Now as the three of us eat a quiet dinner at the kitchen table my silence feels like a lie in my mouth. Keith glances up at me every few seconds and then goes back to staring down at his plate as if trying to burrow a hole into his mashed potatoes. I know the question he wants to ask, but can’t. Am I going to tell? Jess for her part snaps her way through a magazine, occasionally spearing something from her plate with a fork and raising it to her mouth without taking her eyes off the page.

Then she says, “So what were you up to today?”

Keith and I look at each other. It isn’t clear which of us she is talking to. My mind runs through a catalog of lies and half-truths. I think of a pregnant woman contemplating a sip of wine or a puff on a cigarette. Of course just one little one won’t hurt. But how much will? Where is that line between harmlessness and catastrophe?
***

Just a handful of us have been chosen for the final scene. A dozen men who will be CGI-ed into twenty thousand for the climactic battle scene. In skin-tight suits we stand on a tiny platform above a foam pit.

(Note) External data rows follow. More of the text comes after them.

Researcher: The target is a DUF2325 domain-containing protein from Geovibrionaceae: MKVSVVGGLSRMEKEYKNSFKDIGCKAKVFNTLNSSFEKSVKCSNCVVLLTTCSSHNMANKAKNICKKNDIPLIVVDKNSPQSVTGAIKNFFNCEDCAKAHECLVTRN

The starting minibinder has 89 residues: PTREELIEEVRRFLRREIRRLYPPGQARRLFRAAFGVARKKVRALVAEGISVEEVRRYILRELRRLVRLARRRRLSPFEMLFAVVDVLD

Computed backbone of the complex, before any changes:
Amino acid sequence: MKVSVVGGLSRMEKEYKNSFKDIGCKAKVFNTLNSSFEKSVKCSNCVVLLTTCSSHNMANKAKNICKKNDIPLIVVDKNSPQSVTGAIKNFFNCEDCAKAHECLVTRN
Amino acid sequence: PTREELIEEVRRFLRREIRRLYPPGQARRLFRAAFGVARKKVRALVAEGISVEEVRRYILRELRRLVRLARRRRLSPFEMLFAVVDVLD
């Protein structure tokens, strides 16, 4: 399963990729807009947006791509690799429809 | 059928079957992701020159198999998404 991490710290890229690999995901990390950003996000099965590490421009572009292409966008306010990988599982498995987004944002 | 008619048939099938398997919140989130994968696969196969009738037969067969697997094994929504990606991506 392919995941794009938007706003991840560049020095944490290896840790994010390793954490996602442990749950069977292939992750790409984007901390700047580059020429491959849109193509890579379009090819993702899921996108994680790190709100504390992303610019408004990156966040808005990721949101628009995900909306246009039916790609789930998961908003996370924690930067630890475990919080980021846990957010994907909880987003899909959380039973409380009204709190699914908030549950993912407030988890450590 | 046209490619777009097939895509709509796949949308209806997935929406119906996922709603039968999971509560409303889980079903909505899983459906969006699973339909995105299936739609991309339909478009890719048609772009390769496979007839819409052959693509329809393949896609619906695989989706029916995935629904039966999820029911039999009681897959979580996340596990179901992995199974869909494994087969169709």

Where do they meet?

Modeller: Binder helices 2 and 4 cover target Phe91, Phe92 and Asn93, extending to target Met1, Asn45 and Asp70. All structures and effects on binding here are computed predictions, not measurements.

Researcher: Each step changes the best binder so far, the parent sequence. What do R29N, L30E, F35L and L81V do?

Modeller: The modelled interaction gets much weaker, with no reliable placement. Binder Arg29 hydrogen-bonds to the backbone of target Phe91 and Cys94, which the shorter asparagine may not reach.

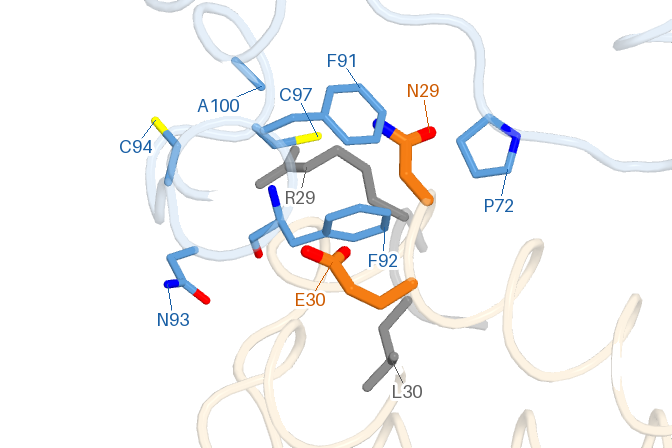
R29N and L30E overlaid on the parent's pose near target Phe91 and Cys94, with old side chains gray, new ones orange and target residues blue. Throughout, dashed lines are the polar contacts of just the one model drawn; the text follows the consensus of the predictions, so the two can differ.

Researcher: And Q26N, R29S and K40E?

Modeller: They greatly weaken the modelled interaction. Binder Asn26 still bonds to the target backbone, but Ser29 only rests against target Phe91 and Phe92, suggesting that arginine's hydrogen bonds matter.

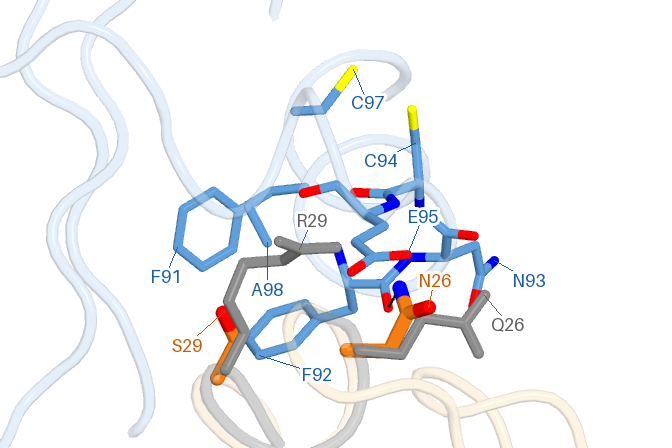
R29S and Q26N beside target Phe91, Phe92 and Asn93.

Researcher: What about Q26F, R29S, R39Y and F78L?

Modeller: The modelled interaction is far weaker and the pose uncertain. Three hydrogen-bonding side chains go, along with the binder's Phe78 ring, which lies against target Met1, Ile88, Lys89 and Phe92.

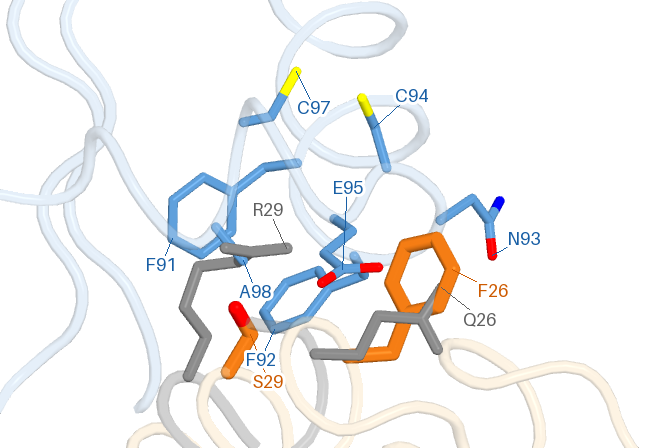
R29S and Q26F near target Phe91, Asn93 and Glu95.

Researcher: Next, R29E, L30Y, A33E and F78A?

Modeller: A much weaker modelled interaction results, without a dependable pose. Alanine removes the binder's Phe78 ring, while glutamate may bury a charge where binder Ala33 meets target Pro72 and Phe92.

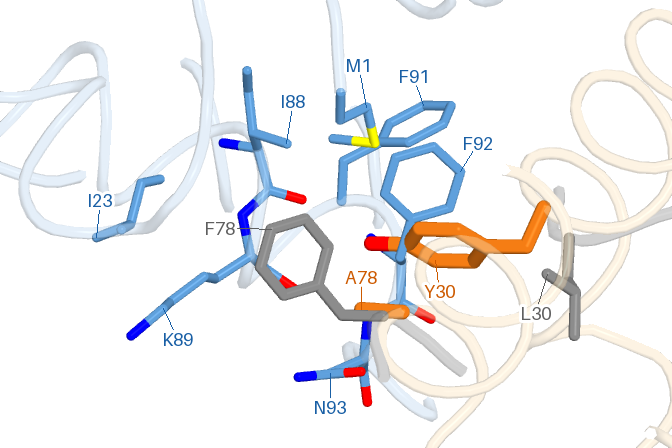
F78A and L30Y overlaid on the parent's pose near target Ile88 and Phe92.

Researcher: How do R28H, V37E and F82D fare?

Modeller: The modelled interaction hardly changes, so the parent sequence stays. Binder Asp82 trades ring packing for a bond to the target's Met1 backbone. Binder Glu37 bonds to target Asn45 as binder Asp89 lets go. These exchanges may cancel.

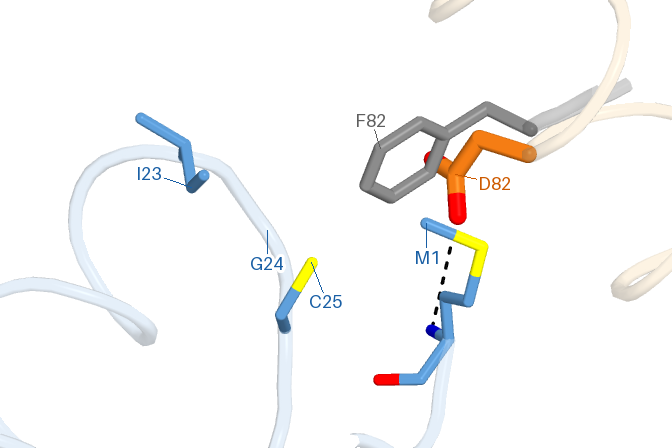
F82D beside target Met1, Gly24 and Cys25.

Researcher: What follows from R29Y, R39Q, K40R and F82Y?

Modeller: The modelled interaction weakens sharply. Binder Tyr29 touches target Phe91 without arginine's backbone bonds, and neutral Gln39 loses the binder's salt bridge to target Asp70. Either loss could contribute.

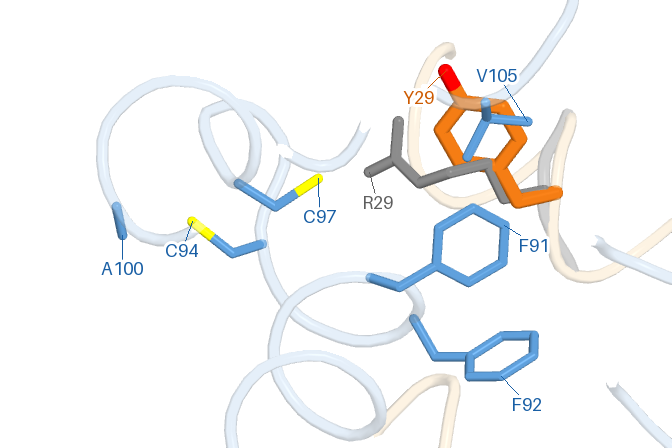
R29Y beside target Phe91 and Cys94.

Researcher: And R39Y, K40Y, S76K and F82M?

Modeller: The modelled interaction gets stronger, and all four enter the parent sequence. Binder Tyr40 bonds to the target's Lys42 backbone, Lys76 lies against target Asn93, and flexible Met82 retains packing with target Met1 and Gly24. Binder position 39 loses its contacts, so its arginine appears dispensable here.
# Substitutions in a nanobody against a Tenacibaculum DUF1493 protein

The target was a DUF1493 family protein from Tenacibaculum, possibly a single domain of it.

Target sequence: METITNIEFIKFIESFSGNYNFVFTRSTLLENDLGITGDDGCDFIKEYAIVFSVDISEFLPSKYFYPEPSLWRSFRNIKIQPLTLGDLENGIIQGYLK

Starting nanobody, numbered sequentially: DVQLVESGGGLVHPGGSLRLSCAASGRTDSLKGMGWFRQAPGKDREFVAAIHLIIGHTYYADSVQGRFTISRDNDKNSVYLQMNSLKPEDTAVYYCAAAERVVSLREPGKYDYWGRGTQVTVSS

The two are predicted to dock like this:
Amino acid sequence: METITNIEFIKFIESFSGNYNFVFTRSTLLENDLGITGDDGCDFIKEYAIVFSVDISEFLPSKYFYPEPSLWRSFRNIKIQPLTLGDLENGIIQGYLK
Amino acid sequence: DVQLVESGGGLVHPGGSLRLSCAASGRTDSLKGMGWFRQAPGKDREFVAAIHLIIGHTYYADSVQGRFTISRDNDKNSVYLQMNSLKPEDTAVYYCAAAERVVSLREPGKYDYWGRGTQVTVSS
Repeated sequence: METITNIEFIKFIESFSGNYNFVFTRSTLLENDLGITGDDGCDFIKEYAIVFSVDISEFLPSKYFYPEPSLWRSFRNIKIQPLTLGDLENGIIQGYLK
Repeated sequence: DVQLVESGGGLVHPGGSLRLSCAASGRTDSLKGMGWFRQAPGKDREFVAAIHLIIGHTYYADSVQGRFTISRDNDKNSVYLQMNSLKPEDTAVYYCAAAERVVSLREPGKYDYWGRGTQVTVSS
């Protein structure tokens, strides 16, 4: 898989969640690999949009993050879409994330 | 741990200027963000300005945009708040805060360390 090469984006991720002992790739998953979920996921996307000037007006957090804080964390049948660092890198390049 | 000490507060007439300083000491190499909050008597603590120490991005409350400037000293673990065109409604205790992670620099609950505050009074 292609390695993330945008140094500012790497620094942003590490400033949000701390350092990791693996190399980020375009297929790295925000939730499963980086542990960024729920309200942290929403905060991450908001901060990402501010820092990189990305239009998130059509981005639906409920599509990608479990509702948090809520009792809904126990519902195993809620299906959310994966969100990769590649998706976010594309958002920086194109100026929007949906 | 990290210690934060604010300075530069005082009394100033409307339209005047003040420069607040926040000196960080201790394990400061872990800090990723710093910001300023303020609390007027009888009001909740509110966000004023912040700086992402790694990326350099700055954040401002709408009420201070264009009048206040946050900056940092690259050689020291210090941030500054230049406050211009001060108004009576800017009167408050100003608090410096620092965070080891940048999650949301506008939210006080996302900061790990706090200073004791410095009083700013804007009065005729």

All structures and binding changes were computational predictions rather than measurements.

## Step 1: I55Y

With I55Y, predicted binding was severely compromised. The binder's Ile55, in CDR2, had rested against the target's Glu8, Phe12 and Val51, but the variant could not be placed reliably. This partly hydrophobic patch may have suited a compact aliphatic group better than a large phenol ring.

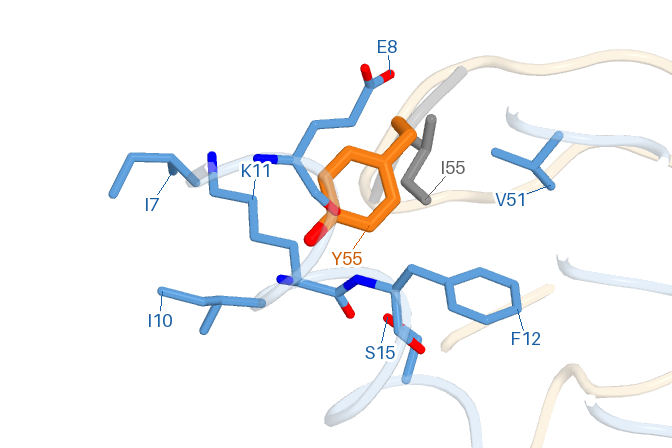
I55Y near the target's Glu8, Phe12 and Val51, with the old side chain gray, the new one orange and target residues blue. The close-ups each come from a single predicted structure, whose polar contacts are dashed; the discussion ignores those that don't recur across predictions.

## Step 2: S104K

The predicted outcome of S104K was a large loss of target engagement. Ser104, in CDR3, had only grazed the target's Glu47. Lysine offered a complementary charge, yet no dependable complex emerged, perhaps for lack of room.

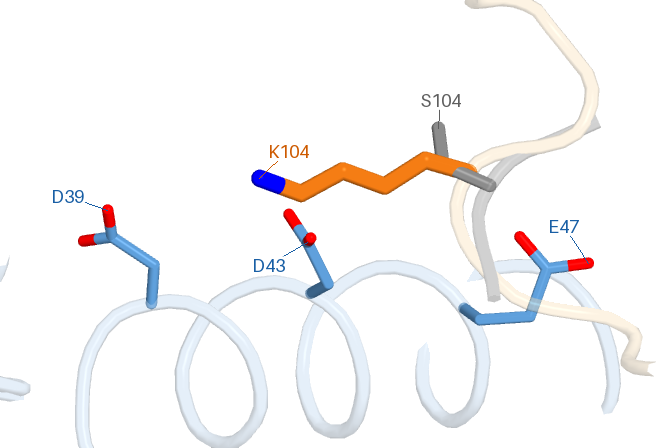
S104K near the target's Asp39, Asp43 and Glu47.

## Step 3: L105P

“You are in the belly of the planet Zokon,” the director tells us. “At the lip of a great precipice. Molten fire funnels down into the pit below, sparks rain all around like swarms of wasps and hornets.”

I try hard to envision the apocalyptic inferno he wants us to see. But my mind isn’t there. It’s with Keith. When I’d told Jess the two of us had gone to the mall. That we were thinking about maybe getting Keith a stereo for his room, the look he had given me was less appreciative than I might have hoped. No doubt he saw it as a clumsy stab at male bonding. One I’m sure he thinks cost me nothing. And maybe he’s right. If the truth comes out it will be nothing new. Jess will just chalk it up as one more reason to be disappointed in me.

And in a way I am disappointed in myself. Not because of the lie. But because of what I didn’t say. What I really wanted to do was to take Keith aside and tell him about the period just before I met his mom. How I was getting old enough that life no longer felt liquid, but had started to settle in, to feel real. How nights became long and sleepless and how I began to spend them compulsively play-acting at time travel, rewriting my memories, recasting the past. I did it so often and in such detail that the alternate scenarios I spun out at night followed me into the day and I’d have to stop and remind myself they weren’t true. I even set rules for myself. No making millions off of predicting the World Series. No conniving with twenty-twenty hindsight to steal the prom queen from the captain of the football team. No heroics. No Hollywood B.S. It wasn’t that I wanted to go back and change things completely. That wasn’t it at all. I just wanted to go back. To go back and maybe say this word instead of that. Or else listen more closely. Pay more attention. Be less fearful. Less awkward. To handle myself and my life with just a little more grace. That’s what I wanted to give Keith, if even in just a small way—a chance to hit rewind.

Then the director yells “Action!” and I step up to the edge of the pit. My body is strobed for motion capture and the celestial pulse of the blue-screen is at my back. I take a quick breath, close my eyes and then, with all I have, I launch myself into the three short feet down to hell.